NeuVax™ (nelipepimut-S)

Our Approach

Our targeted cancer immunotherapy approach is currently based upon two key areas: preventing secondary recurrence of cancer, which is becoming increasingly important as the number of cancer survivors continues to grow; and, primary prevention intended to prevent ductal carcinoma in situ (DCIS) from becoming invasive breast cancer. Once a patient’s tumor becomes metastatic, the outcome is often fatal, making the prevention of recurrence a potentially critical component of overall patient care. Our secondary recurrence programs primarily target patients in the adjuvant (after-surgery) setting who have relatively healthy immune systems, but may still have residual disease. Minimal residual disease, or micrometastasis, that are undetectable by current radiographic scanning technologies, can result in disease recurrence.

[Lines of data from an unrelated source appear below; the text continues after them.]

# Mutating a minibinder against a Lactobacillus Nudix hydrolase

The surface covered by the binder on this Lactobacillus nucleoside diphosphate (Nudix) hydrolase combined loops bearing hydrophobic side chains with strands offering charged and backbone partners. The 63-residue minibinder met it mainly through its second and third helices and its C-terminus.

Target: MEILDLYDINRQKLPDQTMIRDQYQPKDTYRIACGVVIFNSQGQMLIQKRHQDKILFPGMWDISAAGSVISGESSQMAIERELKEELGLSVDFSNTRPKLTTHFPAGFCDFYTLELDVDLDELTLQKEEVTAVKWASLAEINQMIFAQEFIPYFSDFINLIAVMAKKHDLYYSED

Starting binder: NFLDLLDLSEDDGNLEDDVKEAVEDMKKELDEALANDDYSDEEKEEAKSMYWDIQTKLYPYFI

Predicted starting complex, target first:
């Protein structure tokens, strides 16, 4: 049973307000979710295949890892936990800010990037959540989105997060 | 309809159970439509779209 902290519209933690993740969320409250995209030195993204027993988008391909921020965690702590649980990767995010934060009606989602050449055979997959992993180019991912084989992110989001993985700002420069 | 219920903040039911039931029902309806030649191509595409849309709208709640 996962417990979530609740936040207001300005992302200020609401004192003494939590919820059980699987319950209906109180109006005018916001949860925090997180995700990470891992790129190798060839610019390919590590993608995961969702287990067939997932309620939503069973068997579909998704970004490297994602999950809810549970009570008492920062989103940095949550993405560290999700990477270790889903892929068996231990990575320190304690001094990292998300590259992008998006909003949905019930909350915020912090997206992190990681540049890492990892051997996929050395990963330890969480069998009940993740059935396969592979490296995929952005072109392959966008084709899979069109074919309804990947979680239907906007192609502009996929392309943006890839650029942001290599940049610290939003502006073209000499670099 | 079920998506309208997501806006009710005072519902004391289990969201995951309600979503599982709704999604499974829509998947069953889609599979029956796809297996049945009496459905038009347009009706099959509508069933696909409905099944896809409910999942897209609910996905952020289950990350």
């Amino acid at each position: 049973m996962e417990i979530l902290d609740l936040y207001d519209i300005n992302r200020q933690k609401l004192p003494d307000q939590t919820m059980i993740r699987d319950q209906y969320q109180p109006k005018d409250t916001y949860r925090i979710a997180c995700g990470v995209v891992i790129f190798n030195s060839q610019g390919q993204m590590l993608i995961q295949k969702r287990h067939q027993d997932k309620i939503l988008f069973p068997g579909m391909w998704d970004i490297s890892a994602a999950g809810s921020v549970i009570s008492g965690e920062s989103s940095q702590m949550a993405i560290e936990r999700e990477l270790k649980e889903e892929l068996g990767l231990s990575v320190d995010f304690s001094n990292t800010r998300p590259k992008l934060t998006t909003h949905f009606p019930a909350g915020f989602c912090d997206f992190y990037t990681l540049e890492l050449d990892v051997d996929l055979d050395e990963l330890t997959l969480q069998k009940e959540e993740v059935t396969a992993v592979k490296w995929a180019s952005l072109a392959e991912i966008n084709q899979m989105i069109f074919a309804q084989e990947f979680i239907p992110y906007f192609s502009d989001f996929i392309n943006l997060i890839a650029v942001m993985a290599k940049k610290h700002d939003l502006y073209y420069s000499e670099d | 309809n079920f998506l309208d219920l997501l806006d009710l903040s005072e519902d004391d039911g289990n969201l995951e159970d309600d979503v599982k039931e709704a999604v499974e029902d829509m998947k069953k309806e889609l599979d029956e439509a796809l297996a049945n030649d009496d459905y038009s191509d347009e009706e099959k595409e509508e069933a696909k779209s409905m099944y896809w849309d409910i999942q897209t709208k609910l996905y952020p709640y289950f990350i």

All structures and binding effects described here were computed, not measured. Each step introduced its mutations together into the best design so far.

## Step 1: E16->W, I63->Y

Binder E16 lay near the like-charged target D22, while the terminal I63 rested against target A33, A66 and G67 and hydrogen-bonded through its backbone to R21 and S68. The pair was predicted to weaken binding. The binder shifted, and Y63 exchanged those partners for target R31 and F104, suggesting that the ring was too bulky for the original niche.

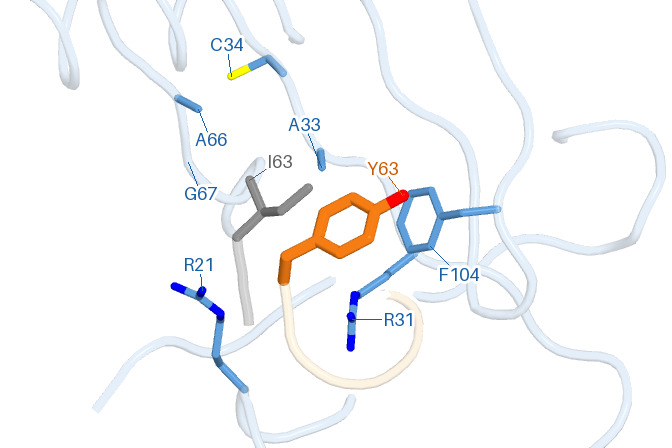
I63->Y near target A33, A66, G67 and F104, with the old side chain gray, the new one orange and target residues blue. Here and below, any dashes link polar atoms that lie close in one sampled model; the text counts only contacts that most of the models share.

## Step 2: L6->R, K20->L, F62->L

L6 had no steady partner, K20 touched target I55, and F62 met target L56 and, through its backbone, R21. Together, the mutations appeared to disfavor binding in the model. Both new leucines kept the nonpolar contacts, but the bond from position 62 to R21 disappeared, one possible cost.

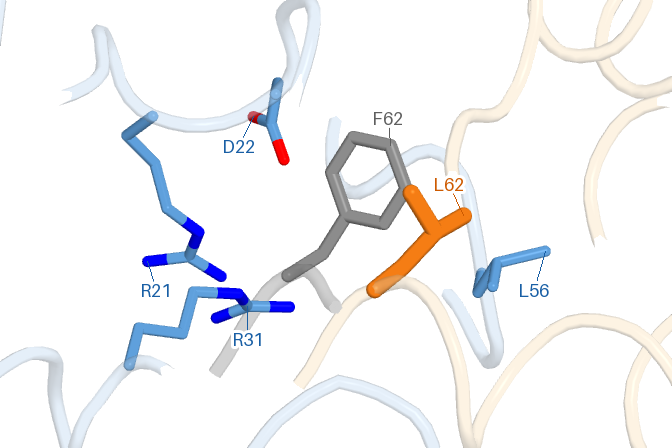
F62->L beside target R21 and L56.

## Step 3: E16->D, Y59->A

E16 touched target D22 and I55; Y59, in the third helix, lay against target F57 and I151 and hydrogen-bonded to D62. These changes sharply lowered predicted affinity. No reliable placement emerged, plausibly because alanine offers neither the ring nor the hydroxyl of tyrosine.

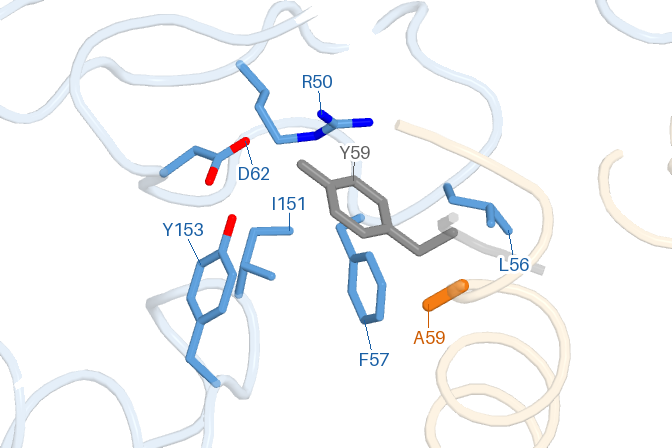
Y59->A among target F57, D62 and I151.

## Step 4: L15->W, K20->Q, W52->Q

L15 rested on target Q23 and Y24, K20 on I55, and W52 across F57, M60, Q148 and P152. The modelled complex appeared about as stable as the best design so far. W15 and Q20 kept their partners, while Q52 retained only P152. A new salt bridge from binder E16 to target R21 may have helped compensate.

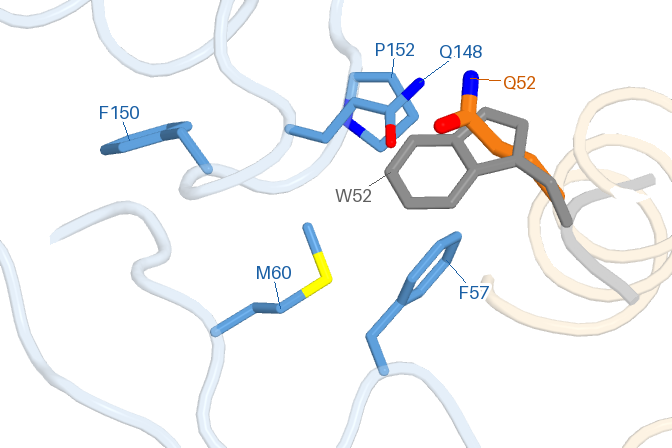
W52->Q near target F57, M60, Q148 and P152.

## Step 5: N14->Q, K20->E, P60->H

Our therapies utilize an immunodominant peptide combined with the immune adjuvant, recombinant human granulocyte macrophage-colony stimulating factor (rhGM-CSF), and work by harnessing the patient’s own immune system to seek out and attack any residual cancer cells. Using peptide immunogens has many potential clinical advantages, including a favorable safety profile, since these drugs may lack the toxicities typical of most cancer therapies. They also have the potential to induce immunologic memory and provide long-lasting protection with a convenient, intradermal mode of delivery.

Video: How NeuVax™ Works

About NeuVax™

NeuVax™ (nelipepimut-S) is a cancer immunotherapy targeting human epidermal growth factor receptor (HER2) expressing cancers. NeuVax is the immunodominant nonapeptide derived from the extracellular domain of the HER2 protein, a well-established and validated target for therapeutic intervention in breast and gastric carcinomas. The NeuVax vaccine is combined with GM-CSF for injection under the skin, or intradermal administration. Data has shown that an increased presence of circulating tumor cells (CTCs) may predict Disease Free Survival (DFS) and Overall Survival (OS) suggesting a presence of isolated micrometastases, not detectable clinically, but, over time, can lead to recurrence, most often in distant sites. After binding to the specific HLA molecules on antigen presenting cells, the nelipepimut-S sequence stimulates specific cytotoxic T lymphocytes, or CTLs, causing significant clonal expansion. These activated CTLs recognize, neutralize and destroy, through cell lysis, HER2 expressing cancer cells, including occult cancer cells and micrometastatic foci. The nelipepimut immune response can also generate CTLs to other immunogenic peptides through inter- and intra-antigenic epitope spreading.